Le FN compte bien faire régresser les droits des femmes en défendant une certaine politique familiale ou la femme serait cantonnée à son rôle de mère. Le parti ne milite plus contre l’avortement mais souhaite que l’IVG ne soit plus remboursé. Pour la députée Marion Maréchal Le Pen « Les impôts des Français ne doivent pas payer l’irresponsabilité de certaines femmes », elle entend également couper les subventions du planning familial car celui-ci ferait la promotion « du mariage homosexuel, de la PMA pour les femmes homosexuelles, de la théorie du genre qu’elle enseigne dans les écoles et d’une libéralisation de plus en plus poussée de l’avortement ». Bien entendu la loi du mariage pour tous passerait à la trappe.

Le racisme comme mot d’ordre

L’arrivée du FN au pouvoir régional en France aggraverait l’écart entre les citoyens de confession musulmane et les autres. Cet écart a déjà bien été amorcé par le gouvernement de droite de Sarkozy avec la loi sur le voile et le débat sur l’identité nationale. Le racisme et l’islamophobie sont les domaines de prédilection du FN depuis toujours. La cohésion nationale s’étiole de plus en plus depuis quelques années et le FN compte dessus pour gagner des voix. Plus encore, il joue sur les peurs des français liées aux récents attentats en stigmatisant les musulmans ou apparentés musulmans. Une fois le FN au pouvoir ces discriminations seront désinhibées, voir encouragées.
Il existe de nombreux groupuscules fascistes en France et l’élection du FN permettrait que ces groupes, aujourd’hui dédaignés et négligés, revendiquent plus fortement leurs positions politiques et décomplexent leurs actes. Il y a, depuis les attentats de novembre dernier, de nombreux actes islamophobes : attaques de mosquées et lieux de cultes tagués ou incendiés, des personnes ont été blessées ou visées par balles un homme est mort suite à 17 coups de couteau, les femmes sont les premières victimes et témoignent de violences physiques, verbales quasi quotidiennes.
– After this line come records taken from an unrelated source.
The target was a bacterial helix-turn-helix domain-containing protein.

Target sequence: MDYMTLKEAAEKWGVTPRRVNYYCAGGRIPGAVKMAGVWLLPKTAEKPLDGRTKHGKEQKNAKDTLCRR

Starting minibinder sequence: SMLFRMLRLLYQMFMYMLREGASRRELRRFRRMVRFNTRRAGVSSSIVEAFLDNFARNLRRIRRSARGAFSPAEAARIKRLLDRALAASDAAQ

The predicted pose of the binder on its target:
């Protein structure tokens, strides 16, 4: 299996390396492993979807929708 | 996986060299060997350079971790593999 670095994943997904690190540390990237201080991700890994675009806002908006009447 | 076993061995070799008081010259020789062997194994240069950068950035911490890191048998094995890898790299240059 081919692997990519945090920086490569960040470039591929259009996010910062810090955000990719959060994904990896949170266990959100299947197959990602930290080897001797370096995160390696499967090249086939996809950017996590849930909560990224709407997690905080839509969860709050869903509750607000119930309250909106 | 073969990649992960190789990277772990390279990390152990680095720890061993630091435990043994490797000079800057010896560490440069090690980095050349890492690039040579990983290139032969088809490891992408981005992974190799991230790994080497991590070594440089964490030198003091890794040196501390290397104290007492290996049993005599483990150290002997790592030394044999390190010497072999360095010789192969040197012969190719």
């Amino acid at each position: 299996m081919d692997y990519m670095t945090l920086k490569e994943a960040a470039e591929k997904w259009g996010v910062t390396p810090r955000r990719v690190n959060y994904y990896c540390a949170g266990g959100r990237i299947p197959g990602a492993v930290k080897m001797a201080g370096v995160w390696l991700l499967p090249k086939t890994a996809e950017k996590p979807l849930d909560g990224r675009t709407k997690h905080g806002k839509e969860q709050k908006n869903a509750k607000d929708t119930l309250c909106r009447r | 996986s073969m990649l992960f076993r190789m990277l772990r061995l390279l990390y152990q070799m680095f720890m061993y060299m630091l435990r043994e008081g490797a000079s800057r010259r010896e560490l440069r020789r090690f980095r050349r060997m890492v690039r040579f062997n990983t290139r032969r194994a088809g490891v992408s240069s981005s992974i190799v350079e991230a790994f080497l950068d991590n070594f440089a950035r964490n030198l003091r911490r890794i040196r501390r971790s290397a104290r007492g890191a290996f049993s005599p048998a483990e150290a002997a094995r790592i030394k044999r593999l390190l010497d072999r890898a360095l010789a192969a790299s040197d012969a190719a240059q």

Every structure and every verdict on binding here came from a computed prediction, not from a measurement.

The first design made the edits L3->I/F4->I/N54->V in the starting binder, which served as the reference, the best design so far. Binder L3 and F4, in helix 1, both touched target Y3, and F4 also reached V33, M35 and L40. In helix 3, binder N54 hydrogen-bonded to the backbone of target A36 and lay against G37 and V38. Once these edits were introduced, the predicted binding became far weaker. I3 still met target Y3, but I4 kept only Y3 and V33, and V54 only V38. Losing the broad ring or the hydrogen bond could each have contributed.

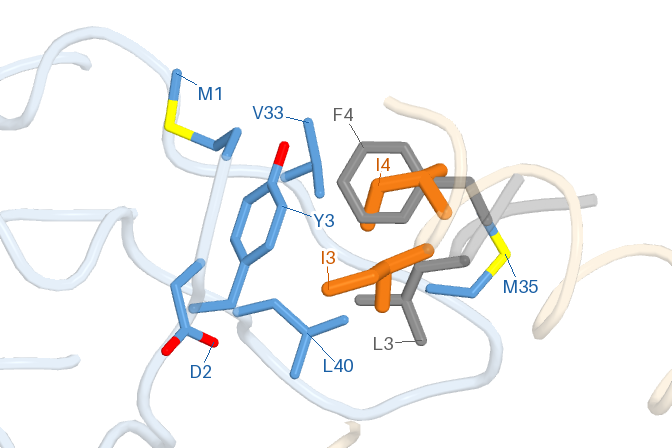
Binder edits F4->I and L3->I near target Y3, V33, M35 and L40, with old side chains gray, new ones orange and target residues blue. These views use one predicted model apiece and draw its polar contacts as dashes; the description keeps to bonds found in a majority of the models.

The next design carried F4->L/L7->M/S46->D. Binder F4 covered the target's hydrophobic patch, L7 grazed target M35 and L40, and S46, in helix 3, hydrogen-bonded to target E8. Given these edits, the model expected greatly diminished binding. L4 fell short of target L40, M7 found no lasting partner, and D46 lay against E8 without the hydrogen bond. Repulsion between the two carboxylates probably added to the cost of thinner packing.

Les incidents antisémites, islamophobes et homophobes risquent de se multiplier et le FN au pouvoir n’aurait ni les moyens ni la volonté de les contenir. Les actes anti-musulmans avaient augmenté de 10% de 2013 à 2014, et un mois après Charlie Hebdo ils avaient augmentés de 70% ! Le principe de préférence nationale défendue par le FN est déjà appliqué pour l’attribution des logements sociaux dans certaines mairies frontistes. Leur arrivée au pouvoir autoriserait et généraliserait les discriminations envers les français issus de l’immigration et a fortiori envers les étrangers. Discrimination également dans l’accès aux soins et à la fonction publique. Plus d’attentats…
La diabolisation des musulmans, l’islamophobie le rejet, l’exclusion et les humiliations que subissent les musulmans ont créé un terreau favorable à l’extrémisme et au fanatisme religieux. L’aggravation de cette tendance en créera d’autant plus et le risque d’attentat augmentera de manière exponentielle.